Portanto, nas conversas por Skype, o golpista usava uma máscara de borracha com as feições de Le Drian e falava de uma sala semelhante ao gabinete do Ministério da Defesa, com bandeiras e a fotografia emoldurada do então presidente, François Hollande.
Ainda seria possível identificar diferenças entre o fake e o real, mas a câmera ficava a certa distância, a iluminação era propositadamente ruim e a conexão só durava por alguns momentos, para que a pessoa do outro lado da linha não começasse a desconfiar das distorções.
“Olhando para trás eu agora me faço várias perguntas. Mas se parecia muito com ele”, disse Guy Petrus Lignac, da dinastia de vinho Petrus, a um documentário da France Télévisions. “E ele estava me pedindo uma ajuda em prol do Estado. É assustador porque, se ele tivesse pedido menos dinheiro, talvez eu tivesse dito sim.”
Meillet tem uma longa lista de vítimas cujos nomes estão anexados ao processo judicial. Por razões óbvias, nenhuma quis falar. Dos US$ 90 milhões apropriados das vítimas, mais da metade veio de um empresário turco que não teve a identidade revelada. Aga Khan perdeu US$ 20 milhões.
O líder senegalês Macky Sall foi contatado, mas não caiu no golpe. Isso porque o falso Le Drian cometeu o erro básico de se dirigir ao presidente do país africano com o pronome francês formal “vous”. Mas os dois homens se conhecem bem e costumam se tratar com o pronome informal “tu”.
A sorte de Chikli acabou em agosto de 2017, quando cometeu o erro de viajar para a Ucrânia. Preso a pedido do governo francês, ele disse à polícia que estava em peregrinação à tumba de um rabino famoso. Mas, em seu celular, havia provas de que ele tinha viajado àquele país para comprar uma máscara.
Na prisão em Kiev, Chikli confirmou sua reputação de narcisista.

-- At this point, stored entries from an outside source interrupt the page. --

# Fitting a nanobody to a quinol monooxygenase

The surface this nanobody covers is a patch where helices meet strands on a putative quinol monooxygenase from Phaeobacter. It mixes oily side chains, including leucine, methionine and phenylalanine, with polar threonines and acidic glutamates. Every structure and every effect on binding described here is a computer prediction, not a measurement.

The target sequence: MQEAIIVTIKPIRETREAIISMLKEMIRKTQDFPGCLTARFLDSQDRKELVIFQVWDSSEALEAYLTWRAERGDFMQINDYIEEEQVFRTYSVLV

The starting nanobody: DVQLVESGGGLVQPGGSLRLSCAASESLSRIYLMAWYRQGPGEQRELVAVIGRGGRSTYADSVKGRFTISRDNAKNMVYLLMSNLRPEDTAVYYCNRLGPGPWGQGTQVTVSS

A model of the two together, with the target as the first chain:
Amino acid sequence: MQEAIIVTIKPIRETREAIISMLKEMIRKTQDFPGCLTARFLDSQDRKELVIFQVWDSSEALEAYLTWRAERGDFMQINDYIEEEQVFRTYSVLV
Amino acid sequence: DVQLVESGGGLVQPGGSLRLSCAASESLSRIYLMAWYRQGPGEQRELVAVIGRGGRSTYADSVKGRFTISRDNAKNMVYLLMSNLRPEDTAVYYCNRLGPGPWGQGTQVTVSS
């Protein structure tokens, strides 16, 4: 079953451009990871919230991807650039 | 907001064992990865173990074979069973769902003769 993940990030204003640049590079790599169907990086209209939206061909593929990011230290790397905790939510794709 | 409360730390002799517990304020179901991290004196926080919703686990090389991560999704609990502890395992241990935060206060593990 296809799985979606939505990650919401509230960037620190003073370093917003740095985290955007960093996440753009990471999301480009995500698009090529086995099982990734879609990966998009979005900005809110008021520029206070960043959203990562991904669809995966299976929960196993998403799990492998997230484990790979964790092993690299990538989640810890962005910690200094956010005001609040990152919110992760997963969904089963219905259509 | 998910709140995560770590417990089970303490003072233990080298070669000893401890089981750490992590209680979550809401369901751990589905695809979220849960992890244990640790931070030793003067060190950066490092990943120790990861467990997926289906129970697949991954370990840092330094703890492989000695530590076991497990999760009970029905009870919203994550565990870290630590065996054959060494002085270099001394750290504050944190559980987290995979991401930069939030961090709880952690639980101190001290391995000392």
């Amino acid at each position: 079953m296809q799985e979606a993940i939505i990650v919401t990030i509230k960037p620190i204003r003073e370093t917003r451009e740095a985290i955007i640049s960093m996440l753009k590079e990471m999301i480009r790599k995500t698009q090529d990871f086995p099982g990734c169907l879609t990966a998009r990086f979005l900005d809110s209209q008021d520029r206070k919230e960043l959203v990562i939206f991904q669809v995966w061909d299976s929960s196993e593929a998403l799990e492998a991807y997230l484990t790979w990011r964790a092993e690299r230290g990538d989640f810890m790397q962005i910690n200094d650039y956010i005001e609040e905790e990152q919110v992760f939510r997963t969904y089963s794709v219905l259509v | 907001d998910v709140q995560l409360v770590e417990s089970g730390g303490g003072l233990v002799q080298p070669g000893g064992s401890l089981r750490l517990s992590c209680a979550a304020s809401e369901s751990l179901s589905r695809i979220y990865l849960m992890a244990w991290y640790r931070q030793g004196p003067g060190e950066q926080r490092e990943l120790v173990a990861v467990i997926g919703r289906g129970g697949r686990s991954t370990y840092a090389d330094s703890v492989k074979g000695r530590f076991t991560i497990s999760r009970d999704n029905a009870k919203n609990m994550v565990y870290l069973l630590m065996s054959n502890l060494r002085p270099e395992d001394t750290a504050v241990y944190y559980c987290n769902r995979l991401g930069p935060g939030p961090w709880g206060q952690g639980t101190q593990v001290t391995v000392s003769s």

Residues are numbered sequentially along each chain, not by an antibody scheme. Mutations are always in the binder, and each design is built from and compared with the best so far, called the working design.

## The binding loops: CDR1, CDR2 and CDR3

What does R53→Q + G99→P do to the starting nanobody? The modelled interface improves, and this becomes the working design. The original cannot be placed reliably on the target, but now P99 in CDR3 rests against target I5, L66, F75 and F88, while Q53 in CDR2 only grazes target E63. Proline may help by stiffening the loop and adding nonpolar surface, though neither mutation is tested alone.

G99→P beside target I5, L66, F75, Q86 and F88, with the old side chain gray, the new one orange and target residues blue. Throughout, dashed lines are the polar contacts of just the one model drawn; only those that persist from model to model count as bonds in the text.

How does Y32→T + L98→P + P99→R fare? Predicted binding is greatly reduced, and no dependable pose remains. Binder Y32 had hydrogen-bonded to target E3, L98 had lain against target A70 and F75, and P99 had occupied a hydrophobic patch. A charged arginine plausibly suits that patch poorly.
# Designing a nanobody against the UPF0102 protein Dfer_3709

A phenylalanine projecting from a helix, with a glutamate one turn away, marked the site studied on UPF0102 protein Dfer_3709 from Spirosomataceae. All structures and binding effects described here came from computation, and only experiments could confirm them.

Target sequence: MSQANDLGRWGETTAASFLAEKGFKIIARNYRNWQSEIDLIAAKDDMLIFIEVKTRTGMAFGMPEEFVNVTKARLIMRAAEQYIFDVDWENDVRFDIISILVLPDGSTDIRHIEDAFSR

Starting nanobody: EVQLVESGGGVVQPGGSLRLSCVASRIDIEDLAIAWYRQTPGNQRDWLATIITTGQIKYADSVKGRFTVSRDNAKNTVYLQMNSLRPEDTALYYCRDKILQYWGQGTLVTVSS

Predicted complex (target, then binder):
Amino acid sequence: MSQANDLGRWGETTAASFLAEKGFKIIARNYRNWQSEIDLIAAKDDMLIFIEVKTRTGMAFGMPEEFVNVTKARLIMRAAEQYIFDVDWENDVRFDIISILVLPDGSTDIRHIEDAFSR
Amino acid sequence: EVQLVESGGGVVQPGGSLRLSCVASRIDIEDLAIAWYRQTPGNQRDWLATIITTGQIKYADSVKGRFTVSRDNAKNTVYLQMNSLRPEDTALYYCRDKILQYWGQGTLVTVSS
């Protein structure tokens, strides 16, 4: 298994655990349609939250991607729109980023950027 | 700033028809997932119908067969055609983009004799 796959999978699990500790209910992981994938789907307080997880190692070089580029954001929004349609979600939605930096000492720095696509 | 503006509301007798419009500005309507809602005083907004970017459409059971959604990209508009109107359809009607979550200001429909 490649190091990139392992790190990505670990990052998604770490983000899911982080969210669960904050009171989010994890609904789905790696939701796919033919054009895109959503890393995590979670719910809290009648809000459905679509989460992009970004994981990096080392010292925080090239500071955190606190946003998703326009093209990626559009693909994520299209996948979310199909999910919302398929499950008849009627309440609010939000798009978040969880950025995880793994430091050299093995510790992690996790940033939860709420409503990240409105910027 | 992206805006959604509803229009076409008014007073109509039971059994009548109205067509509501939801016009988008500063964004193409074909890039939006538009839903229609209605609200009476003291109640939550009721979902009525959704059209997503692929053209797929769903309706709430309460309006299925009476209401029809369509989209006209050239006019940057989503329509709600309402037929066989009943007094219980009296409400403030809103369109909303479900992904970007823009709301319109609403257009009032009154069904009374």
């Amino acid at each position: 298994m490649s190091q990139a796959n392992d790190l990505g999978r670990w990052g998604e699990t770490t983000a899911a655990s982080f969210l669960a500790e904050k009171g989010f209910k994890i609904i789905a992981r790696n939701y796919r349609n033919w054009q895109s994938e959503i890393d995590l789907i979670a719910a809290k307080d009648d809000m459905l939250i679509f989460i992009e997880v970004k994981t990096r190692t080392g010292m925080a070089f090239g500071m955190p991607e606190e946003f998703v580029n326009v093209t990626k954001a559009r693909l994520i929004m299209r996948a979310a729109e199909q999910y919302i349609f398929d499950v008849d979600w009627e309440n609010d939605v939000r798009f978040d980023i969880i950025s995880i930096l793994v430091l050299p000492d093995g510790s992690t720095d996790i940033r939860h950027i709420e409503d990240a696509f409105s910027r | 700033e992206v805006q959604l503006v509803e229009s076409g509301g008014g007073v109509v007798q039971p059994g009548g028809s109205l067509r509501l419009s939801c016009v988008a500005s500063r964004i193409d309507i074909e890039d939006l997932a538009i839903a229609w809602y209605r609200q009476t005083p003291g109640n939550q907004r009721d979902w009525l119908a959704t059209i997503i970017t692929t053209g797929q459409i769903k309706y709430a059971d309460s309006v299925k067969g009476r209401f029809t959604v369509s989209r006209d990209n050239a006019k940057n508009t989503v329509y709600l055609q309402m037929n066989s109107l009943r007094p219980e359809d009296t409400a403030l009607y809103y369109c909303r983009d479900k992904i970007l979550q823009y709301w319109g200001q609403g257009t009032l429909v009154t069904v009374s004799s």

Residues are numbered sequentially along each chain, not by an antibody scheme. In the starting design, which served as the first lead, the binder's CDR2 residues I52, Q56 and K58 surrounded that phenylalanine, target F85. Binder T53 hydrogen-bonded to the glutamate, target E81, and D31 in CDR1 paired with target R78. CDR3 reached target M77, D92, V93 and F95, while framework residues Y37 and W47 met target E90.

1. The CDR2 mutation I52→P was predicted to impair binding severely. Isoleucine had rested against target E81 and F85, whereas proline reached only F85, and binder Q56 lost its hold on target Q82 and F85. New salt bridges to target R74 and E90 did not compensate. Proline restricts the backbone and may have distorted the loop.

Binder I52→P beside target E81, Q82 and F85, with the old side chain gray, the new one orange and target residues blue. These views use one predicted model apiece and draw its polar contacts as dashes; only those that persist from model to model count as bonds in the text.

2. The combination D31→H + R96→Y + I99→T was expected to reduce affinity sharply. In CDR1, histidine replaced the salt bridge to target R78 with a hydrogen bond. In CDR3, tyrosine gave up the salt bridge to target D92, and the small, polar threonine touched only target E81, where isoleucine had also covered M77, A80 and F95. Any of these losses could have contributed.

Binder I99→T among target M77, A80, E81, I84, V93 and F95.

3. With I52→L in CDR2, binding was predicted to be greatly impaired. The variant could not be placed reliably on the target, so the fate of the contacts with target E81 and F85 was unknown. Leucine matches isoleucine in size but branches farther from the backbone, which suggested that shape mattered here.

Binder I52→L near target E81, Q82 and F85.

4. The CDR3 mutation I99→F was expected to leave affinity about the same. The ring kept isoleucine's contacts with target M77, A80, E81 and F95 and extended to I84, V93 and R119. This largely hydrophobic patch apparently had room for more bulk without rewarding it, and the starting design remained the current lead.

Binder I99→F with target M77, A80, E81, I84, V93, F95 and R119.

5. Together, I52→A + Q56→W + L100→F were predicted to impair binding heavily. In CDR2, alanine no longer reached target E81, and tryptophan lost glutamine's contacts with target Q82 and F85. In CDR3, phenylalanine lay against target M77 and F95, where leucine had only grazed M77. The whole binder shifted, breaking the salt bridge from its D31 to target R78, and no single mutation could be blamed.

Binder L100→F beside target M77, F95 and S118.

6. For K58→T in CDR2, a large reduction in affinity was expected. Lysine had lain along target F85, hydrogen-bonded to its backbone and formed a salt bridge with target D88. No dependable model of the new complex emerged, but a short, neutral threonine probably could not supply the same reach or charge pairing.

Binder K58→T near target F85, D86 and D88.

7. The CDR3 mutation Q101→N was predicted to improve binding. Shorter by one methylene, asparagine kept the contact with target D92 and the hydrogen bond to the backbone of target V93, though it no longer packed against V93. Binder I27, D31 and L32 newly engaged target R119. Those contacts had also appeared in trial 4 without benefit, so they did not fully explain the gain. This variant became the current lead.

Ele pagava aos guardas para garantir que tivesse uma geladeira repleta de carne e vodca, e esbanjou esses benefícios em um vídeo transmitido nas redes sociais no qual ridiculariza o sistema judicial francês.
Essa pode não ter sido uma boa ideia. Ao ser solto, Chikli foi imediatamente preso novamente, mas, dessa vez, para ser extraditado para a França.
A história poderia ter terminado assim, mas algo estranho aconteceu. No início de 2019, com Chikli atrás das grades, o golpe voltou a ser realizado. Mais uma vez o fake Le Drian, agora ministro de Relações Exteriores, estava pedindo ajuda em dinheiro “dos amigos da França”. Em fevereiro, três cidadãos franco-israelenses foram presos perto de Tel Aviv. Agora, os telefonemas parecem ter parado.
Mas a suspeita é que uma gangue inteira pode estar envolvida na “arte” de se fazer passar por Jean-Yves Le Drian.